Callamard called on the government of Israeli Prime Minister Benjamin Netanyahu—a fugitive of the International Criminal Court—to "lift its inhumane blockade and ensure unfettered access to food, medicine, fuel, reconstruction, and repair materials," as well as "make concerted efforts to repair critical infrastructure, restore essential services, provide adequate shelter for the displaced, and ensure they can return to their homes."
She also urged international pressure targeting the Netanyahu government, arguing that "world leaders must demonstrate that they truly are committed to upholding their duty to prevent genocide and to ending the impunity that has fuelled decades of Israeli crimes across the occupied Palestinian territory. They must halt all arms transfers to Israel until Israel's crimes under international law cease. They must press Israeli authorities to grant human rights monitors and journalists access to Gaza to ensure transparent reporting on the impact of Israel's actions on conditions in Gaza."
“The ceasefire must not become a smokescreen for Israel's ongoing genocide," Callamard stressed, also calling on companies worldwide to "immediately suspend any operations that contribute or are directly linked to Israel's genocide."
"Israeli officials responsible for orchestrating, overseeing, and materially committing genocide remain in power," she added. "Failing to demonstrate that they or their government will be held accountable effectively gives them free rein to continue the genocide and commit further human rights violations in Gaza and in the West Bank, including East Jerusalem."
In addition to the airstrikes in Gaza on Thursday, Israel's troops and police continued for a second day what they called "a broad counterterrorism operation" in Tubas, a governorate in the northern West Bank. Across the illegally occupied territory, Israeli forces and settler-colonists also destroyed Palestinians' olive trees, and some settlers set fire to a mosque in Biddya.

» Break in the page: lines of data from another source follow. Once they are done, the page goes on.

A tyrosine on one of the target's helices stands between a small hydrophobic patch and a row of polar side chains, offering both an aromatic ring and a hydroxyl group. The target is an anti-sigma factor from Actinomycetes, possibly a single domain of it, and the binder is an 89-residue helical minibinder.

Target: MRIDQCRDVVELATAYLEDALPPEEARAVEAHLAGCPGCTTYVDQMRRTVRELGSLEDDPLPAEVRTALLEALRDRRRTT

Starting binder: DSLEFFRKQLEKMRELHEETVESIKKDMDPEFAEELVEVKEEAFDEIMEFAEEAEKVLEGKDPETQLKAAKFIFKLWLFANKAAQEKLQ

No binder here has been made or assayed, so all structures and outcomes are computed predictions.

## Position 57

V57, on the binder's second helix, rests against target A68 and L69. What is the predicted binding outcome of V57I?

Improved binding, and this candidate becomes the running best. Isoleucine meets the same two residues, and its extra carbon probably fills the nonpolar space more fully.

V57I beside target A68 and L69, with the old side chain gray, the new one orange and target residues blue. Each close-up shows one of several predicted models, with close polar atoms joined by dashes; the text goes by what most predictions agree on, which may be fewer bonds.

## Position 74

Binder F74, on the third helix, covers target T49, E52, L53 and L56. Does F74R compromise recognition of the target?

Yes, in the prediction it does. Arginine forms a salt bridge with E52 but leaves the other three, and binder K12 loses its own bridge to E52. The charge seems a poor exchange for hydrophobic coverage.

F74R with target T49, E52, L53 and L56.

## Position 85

Roland Friedrich, West Bank director for the United Nations Relief and Works Agency for Palestine Refugees in the Near East Affairs (UNWRA), said Thursday that "more than 10 months into operation 'Iron Wall,' destruction has been relentless. Jenin, Tulkarm, and Nur Shams camps have been completely emptied by Israeli forces, with some 32,000 residents remaining forcibly displaced."
"And yet, even in these ghost towns that were once vibrant camps, Israeli forces still see the need to order demolitions for the sake of so-called 'military purposes,'" Friedrich continued, pointing to demolitions in Jenin planned for Friday. "This systematic destruction goes against the basic principles of international law, and only serves to tighten the control of Israeli forces over the camps in the long term. The camps need to be rebuilt—not further destroyed—and their residents allowed to return and restore their lives. They must not be trapped in interminable displacement."